[Stored data]

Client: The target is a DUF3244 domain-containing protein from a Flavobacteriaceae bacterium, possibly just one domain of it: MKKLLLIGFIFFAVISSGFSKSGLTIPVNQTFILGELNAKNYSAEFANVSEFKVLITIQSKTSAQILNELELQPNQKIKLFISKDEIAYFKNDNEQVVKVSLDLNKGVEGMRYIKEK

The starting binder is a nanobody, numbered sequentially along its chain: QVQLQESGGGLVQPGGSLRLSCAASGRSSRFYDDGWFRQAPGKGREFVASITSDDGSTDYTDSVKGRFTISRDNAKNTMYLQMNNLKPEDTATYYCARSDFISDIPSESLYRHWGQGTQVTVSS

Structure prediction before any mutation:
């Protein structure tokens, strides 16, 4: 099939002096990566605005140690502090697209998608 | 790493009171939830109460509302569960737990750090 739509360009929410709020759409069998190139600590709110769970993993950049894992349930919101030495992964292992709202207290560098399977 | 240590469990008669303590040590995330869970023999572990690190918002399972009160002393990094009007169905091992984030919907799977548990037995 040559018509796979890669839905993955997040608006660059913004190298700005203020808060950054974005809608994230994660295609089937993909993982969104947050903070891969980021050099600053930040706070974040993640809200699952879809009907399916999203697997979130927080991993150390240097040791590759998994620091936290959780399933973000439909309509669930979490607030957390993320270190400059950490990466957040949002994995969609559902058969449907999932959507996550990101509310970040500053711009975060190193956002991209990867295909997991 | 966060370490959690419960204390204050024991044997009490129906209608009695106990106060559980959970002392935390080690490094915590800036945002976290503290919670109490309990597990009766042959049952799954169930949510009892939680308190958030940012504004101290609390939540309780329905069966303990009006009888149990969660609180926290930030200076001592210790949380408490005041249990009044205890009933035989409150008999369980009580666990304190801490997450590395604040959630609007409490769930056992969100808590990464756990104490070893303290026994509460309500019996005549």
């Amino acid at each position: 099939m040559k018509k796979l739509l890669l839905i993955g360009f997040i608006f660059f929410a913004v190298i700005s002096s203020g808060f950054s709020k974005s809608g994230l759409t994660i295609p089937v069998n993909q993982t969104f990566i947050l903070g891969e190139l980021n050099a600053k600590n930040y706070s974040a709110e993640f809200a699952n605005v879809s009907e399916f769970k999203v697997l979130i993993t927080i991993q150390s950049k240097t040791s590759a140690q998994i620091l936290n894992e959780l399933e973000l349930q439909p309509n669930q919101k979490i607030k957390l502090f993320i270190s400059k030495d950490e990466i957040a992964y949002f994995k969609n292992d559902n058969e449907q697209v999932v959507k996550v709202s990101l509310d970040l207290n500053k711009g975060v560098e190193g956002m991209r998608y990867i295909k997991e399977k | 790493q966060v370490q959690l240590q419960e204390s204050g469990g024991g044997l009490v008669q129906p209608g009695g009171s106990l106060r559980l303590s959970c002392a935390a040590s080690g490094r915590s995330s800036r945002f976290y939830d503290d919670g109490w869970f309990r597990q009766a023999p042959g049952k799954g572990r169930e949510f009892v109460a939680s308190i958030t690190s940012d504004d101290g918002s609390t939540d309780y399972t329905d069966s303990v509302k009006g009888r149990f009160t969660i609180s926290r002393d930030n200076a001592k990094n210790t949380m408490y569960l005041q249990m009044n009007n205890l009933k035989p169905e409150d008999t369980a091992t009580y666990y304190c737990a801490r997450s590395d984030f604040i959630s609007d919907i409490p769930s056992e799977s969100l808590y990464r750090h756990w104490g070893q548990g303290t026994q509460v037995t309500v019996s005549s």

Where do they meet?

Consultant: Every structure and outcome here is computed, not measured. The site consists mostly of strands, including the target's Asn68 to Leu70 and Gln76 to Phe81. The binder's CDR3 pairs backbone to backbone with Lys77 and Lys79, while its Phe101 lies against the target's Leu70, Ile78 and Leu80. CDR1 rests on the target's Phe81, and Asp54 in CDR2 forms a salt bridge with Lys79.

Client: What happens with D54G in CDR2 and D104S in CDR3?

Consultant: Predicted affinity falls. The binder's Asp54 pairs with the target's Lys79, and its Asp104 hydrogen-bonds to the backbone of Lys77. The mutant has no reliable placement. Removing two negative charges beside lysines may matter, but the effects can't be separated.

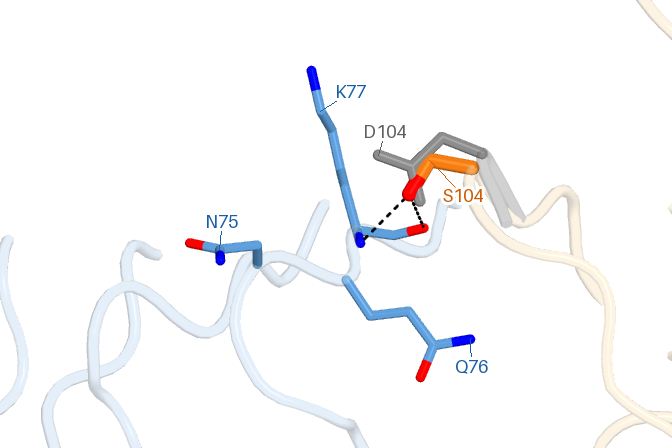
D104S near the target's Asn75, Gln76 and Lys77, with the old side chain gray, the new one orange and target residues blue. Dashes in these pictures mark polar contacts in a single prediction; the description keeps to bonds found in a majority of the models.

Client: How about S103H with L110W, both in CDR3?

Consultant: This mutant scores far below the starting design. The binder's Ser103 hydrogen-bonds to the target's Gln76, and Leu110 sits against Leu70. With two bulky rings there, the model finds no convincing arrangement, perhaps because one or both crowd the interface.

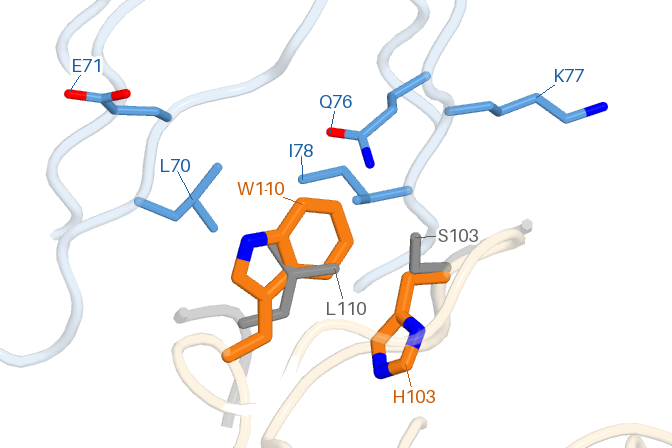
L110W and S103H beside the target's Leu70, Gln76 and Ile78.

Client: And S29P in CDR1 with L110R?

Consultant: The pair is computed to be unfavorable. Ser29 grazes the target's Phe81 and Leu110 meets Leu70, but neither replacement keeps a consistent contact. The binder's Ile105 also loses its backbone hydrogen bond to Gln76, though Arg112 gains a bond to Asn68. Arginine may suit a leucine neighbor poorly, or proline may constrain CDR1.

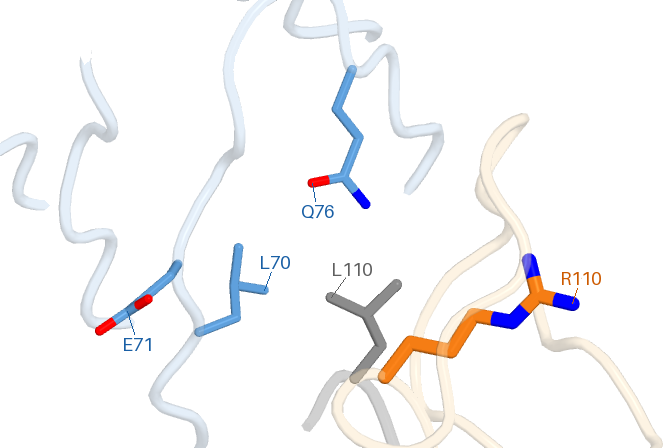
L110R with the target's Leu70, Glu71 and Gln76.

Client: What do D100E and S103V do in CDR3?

> _Exercise_: Keep to the lines above from the line with "Consultant: Predicted affinity" to the line with "Client: How about", and set down exactly those, inclusive, with nothing else and every picture left out.

> _Response below_:
Consultant: Predicted affinity falls. The binder's Asp54 pairs with the target's Lys79, and its Asp104 hydrogen-bonds to the backbone of Lys77. The mutant has no reliable placement. Removing two negative charges beside lysines may matter, but the effects can't be separated.

D104S near the target's Asn75, Gln76 and Lys77, with the old side chain gray, the new one orange and target residues blue. Dashes in these pictures mark polar contacts in a single prediction; the description keeps to bonds found in a majority of the models.

Client: How about S103H with L110W, both in CDR3?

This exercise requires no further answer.